Connecting monomers is an example of a dehydration reaction: a reaction in which two
molecules are covalently bonded to each other with the loss of a water molecule. One
monomer provides a hydroxyl- group (-OH) as the other molecule provides a hydrogen atom
(-H). The two molecules are connected to the oxygen-atom (-O-) from the
molecule that has given away it’s hydrogen atom. As this process proceeds more
monomers are connected forming a polymer. This process is called
polymerization.
Polymers can be disassembled to monomers by hydrolysis, a process where water
is used to break the covalent bond between two molecules. Both molecules then
have a hydroxyl- group. E.g. digestion: enzymes attack the polymers so that the
monomers can go into our system.
The diversity in life’s polymers lies in the arrangement (particular linear sequence
that the units follow).
5.2
Carbohydrates (koolhydraat) include sugars and polymers of sugars (disaccharides
or polysaccharides).
Monosaccharide is the simplest saccharide, active alone or serving as a monomer
for a disaccharide or polysaccharide. They’re also called simple sugars,
monosaccharides generally have a molecular formula that are generally some
multiple of CnH2nOn. they have a carboxyl group (>C=O) and multiple hydroxyl
groups (-OH).
Depending on the position of the carboxyl group the sugar molecule is a ketose or
an aldose. Ketose has the carboxyl group within the carbon skeleton. An aldose has the
carboxyl group at the end of the carbon skeleton.

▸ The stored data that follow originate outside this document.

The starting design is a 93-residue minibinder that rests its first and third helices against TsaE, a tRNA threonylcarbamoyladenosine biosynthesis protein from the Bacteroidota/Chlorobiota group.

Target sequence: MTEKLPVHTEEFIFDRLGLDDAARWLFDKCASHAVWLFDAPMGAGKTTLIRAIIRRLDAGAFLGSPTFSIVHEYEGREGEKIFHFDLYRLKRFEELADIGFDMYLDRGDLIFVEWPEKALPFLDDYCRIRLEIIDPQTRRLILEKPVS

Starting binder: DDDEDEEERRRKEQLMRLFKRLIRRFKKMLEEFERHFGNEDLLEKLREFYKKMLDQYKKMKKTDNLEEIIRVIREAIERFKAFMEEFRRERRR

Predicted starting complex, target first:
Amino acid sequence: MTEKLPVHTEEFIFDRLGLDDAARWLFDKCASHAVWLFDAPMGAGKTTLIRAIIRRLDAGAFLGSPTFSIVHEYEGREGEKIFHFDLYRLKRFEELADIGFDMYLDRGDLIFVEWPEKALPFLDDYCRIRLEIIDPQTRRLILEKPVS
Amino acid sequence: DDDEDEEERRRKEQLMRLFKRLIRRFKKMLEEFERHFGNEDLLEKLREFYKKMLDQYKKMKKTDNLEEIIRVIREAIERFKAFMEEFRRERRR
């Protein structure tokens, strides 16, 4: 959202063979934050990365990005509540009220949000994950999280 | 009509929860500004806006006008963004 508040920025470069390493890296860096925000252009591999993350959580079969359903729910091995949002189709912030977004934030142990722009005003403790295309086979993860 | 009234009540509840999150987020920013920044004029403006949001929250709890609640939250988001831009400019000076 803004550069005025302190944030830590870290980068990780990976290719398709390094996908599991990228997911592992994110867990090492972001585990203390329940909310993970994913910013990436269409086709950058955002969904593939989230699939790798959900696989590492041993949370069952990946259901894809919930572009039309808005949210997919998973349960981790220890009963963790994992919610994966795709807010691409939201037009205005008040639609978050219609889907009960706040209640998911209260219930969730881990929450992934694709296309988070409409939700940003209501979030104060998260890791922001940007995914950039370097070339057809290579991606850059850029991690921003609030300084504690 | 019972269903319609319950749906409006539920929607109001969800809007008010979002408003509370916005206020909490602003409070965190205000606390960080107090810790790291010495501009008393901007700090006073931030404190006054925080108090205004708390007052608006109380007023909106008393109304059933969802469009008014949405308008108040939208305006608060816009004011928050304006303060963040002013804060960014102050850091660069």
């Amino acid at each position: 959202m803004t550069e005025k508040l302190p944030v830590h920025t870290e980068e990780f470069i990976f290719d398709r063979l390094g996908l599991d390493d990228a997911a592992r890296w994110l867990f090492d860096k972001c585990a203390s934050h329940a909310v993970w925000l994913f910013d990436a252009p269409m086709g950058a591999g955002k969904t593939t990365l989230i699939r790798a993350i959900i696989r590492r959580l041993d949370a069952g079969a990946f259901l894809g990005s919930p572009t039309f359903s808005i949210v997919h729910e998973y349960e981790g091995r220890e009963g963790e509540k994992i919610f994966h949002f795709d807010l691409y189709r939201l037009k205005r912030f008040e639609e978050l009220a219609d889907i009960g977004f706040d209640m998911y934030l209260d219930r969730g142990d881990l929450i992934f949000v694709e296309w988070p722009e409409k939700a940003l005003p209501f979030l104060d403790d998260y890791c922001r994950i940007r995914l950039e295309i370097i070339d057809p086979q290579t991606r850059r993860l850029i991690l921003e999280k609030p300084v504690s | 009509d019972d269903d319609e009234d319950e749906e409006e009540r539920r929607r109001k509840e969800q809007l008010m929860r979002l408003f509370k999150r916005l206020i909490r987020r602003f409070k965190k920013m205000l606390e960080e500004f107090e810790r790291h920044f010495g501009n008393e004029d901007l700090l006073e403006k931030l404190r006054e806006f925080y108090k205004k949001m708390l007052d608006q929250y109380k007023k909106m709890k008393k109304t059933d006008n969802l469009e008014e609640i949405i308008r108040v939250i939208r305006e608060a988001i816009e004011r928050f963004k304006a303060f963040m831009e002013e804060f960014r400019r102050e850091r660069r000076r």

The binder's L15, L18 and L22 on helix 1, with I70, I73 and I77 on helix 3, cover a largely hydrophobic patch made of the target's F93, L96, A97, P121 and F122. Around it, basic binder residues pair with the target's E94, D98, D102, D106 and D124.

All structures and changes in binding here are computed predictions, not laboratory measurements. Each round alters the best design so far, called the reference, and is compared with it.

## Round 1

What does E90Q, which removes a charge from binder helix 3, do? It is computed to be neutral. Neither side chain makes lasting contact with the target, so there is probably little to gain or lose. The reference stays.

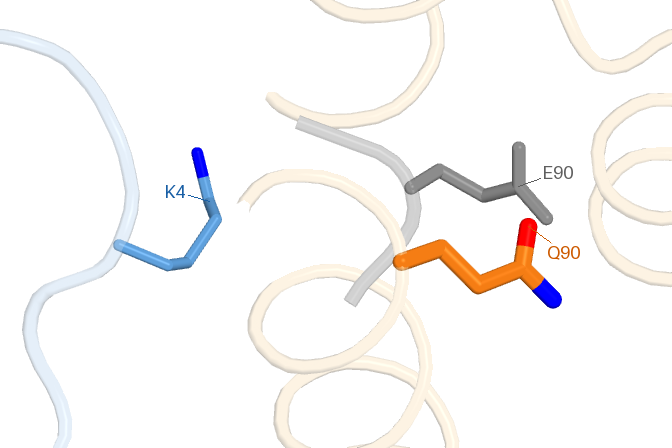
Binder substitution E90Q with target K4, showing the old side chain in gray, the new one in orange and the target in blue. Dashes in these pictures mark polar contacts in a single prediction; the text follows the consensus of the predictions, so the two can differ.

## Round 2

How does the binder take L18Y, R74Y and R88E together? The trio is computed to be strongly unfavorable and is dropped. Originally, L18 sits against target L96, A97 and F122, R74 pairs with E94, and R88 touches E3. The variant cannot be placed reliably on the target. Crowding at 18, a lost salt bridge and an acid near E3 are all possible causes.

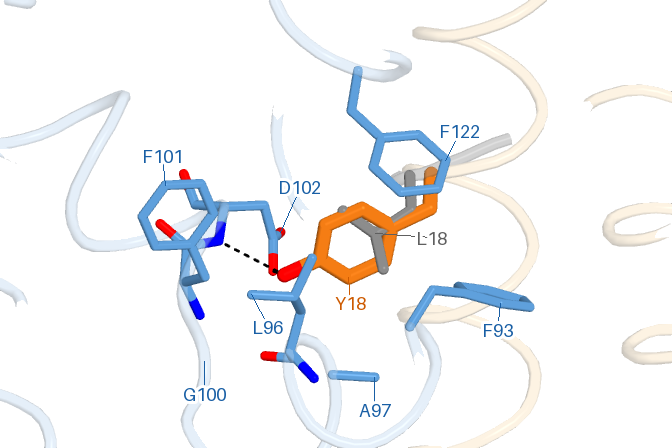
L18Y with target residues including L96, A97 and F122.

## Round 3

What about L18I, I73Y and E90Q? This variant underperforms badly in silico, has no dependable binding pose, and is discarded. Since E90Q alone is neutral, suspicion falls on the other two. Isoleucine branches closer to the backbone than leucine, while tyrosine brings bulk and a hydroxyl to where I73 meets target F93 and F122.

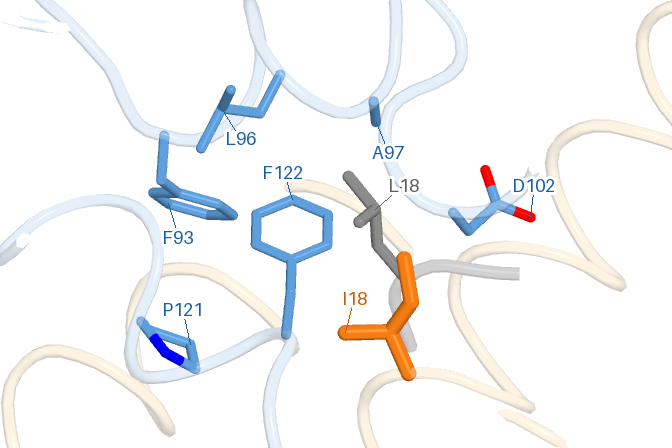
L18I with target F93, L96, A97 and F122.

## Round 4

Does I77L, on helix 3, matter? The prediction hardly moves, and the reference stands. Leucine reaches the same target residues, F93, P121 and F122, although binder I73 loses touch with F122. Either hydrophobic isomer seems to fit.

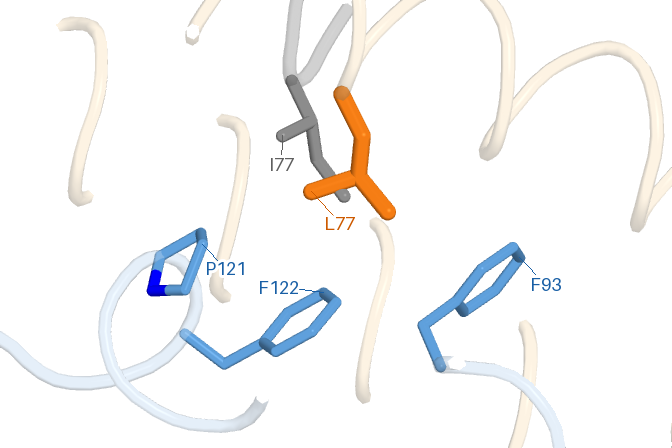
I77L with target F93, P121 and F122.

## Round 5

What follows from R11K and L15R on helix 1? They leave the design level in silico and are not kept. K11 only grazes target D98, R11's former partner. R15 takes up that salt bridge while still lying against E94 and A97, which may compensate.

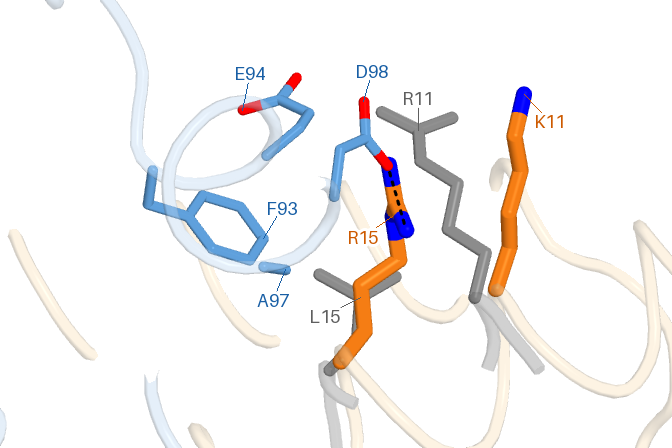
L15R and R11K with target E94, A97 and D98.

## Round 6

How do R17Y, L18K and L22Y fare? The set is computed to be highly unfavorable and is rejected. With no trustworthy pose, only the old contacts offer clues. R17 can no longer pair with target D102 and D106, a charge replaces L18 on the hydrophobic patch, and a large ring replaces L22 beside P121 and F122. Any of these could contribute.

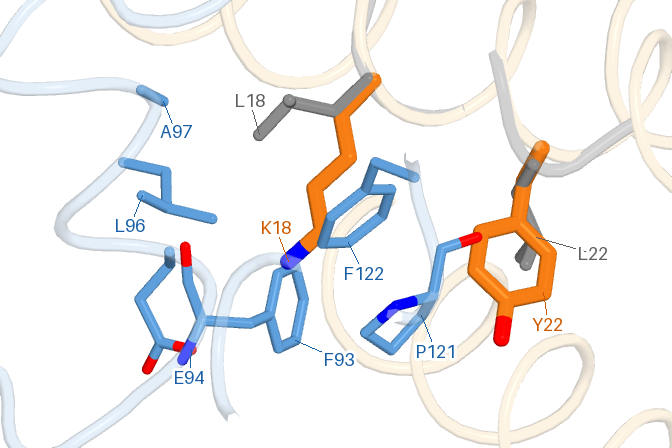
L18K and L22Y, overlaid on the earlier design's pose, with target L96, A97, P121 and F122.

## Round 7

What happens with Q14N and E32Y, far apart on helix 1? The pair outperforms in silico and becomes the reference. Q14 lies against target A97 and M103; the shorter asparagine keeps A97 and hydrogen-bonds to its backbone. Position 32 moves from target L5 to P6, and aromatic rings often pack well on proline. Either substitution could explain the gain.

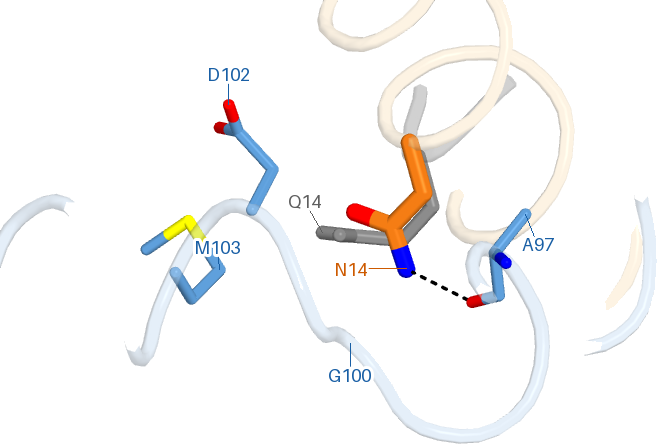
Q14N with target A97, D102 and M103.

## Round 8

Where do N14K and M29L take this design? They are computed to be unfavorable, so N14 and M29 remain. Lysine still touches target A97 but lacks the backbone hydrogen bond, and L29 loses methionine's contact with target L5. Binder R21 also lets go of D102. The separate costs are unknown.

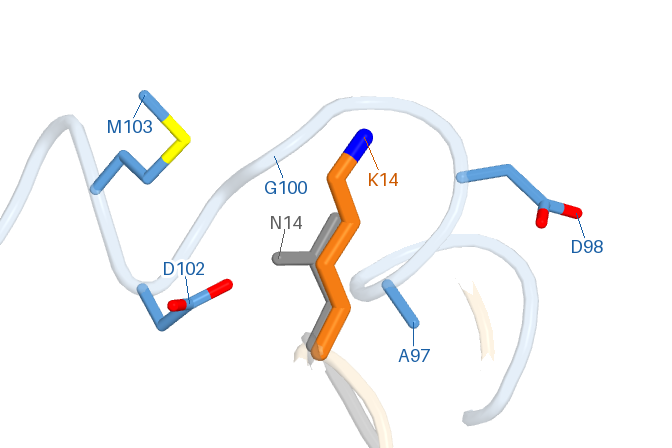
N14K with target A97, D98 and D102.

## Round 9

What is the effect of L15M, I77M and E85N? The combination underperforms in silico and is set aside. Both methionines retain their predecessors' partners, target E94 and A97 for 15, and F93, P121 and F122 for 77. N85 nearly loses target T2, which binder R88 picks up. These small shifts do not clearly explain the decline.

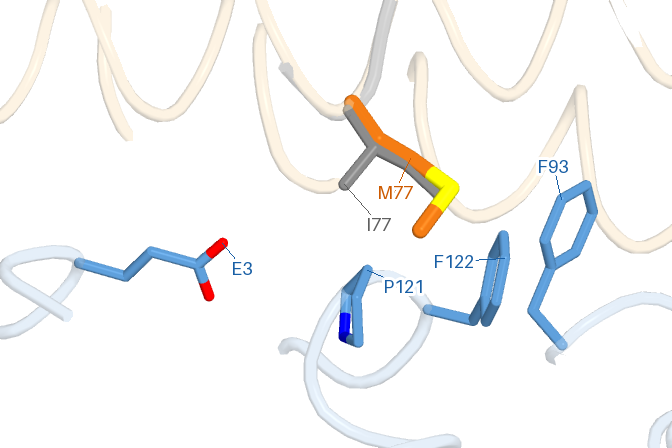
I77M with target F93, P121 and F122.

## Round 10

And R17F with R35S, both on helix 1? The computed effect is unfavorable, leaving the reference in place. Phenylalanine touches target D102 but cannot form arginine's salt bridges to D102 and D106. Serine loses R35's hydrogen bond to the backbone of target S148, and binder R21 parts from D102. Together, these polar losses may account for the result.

Examples of simple sugars (monosaccharide):
Glucose and fructose have six carbons; they’re called
hexoses. Trioses (three carbon sugars) and pentoses
(five carbon sugars) are also common.
Sugar monomers are also able to differ in structure, as
they are isomers. Glucose and galactose, for example,
differ in one asymmetrical placement of parts around
carbon atom.
In aqueous conditions five and six carbon sugars form
rings, because that’s when they are most stable.